Трубников ходил от секции к секции и пробовал ключ к каждому замку. Наконец в самом дальнем углу в предпоследней двери ключ нехотя погрузился в замочную скважину и провернулся. Через минуту гаражные ворота были со скрежетом распахнуты настежь.

Наглец шагнул в темноту и принялся шарить по стене в поисках выключателя. «Да, тот ли это гараж вообще? Может, только ключи совпали?» – с беспокойством подумал Евгений и наконец наткнулся на рубильник. Щелкнув им, он увидел, что перед ним зеленый «БМВ». «Он!» – мысленно поздравил себя сыщик и полез в салон.

Прежде чем ощупать сиденье, Трубников тщательно осмотрел резиновые коврики в машине. Для этого пришлось поискать на верстаке фонарик. Там же, на верстаке, лежал косой сапожный нож. Трубников на всякий случай прихватил и его.

На резиновых ковриках не было никаких следов крови. Они были идеально чистыми. По всей видимости, хозяин недавно их протер политурой. Осматривать же сиденья было крайне неудобно из-за тесноты. Трубников сорвал с заднего сиденья велюровый чехол, обнажив белоснежную кожу обшивки, и принялся сантиметр за сантиметром ощупывать поверхность. И вдруг с правой стороны зоркий сокол разглядел едва заметную дырочку. Но это еще ничего не значило. Если ткнуть случайно гвоздем или шилом, то останется точно такой же след, даже более заметный.

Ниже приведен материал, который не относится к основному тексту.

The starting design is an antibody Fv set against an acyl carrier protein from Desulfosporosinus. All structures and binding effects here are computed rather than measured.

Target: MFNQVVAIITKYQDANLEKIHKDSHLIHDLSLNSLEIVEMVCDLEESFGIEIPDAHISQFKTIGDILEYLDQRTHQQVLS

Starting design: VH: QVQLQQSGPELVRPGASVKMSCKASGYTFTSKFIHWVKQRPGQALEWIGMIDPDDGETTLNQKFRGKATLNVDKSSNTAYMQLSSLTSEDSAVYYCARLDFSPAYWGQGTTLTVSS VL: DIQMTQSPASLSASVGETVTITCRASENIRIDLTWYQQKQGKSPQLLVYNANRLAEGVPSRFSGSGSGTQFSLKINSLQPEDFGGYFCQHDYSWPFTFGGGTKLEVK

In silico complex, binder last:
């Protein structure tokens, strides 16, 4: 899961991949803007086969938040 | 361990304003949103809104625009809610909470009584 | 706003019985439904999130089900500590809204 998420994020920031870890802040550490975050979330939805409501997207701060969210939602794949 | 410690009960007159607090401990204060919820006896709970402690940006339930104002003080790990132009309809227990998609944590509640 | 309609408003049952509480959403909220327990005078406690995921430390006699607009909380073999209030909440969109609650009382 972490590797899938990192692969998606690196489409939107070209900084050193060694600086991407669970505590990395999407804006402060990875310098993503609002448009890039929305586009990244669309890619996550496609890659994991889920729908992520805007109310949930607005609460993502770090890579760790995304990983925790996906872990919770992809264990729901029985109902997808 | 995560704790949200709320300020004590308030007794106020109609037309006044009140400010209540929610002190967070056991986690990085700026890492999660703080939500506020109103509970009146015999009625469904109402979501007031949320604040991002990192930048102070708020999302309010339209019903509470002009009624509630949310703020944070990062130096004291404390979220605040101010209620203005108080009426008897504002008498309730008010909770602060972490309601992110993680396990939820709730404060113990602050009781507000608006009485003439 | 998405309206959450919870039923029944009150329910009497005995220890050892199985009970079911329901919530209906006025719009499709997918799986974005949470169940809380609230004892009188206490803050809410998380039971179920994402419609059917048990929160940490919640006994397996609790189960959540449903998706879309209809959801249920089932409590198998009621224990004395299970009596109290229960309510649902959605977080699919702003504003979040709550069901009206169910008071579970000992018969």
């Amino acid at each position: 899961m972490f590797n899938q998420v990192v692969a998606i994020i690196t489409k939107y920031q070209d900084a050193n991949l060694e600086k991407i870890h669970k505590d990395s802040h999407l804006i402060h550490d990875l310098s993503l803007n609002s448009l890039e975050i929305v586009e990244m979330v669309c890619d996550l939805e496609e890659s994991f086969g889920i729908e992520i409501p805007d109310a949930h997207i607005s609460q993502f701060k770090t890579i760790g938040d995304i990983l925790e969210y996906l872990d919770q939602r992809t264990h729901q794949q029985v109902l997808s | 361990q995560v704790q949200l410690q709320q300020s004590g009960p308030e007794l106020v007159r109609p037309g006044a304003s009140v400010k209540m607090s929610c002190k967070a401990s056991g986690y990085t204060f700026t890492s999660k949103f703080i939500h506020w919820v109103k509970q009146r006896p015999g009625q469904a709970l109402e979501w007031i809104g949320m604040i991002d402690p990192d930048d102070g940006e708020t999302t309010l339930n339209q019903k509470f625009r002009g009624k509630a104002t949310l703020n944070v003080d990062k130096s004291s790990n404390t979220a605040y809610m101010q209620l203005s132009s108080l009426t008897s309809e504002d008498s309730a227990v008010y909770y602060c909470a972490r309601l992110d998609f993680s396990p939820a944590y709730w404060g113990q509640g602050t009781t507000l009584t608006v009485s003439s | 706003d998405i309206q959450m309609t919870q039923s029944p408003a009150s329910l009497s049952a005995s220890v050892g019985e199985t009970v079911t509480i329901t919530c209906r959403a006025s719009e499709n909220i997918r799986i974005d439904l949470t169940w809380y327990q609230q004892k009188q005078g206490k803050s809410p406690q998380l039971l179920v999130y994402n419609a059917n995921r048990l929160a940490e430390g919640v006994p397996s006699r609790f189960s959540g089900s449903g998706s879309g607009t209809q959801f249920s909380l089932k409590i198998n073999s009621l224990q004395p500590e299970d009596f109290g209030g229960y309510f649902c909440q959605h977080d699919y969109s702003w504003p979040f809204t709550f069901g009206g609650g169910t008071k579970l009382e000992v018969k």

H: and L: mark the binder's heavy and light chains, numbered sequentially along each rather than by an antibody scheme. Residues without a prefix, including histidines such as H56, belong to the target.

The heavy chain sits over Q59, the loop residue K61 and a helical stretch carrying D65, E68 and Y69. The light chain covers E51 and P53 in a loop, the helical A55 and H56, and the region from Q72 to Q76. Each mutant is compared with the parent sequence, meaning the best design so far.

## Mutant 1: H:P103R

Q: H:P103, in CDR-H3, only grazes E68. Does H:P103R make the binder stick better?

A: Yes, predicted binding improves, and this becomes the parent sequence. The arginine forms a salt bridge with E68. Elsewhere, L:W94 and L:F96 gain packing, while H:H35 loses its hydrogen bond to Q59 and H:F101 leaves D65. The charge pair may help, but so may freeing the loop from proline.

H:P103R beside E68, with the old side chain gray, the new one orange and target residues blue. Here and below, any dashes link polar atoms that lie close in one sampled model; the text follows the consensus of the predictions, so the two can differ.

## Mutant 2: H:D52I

Прежде чем распороть сиденье, Трубников мысленно рассчитал траекторию полета пули. Стрелять Диман мог только с водительского места, правой рукой между кресел. Значит, пуля полетела в левую сторону заднего колеса.

Трубников полоснул ножом в этом направлении, одним движением надругавшись над этой белокожей прелестью, затем принялся яростно кромсать поролон. Через две минуты заднее сиденье было изуродовано до такой степени, что изувер издал жалобный стон. Он уже собрался выругаться и прекратить это идиотское занятие, как нож внезапно наткнулся на что-то металлическое. Потрошитель насторожился. Он начал аккуратно вырезать это место в кресле и вдруг разглядел, что в поролоне действительно поблескивает что-то постороннее. Пришлось достать носовой платок и осторожно извлечь на свет эту металлическую штучку.

Боже мой, да это действительно была пуля от девятимиллиметрового револьвера, и на ней проступали едва видимые кровяные разводы. Трубников присвистнул. А ведь Диман действительно кого-то пристрелил. Неужели правда Олега?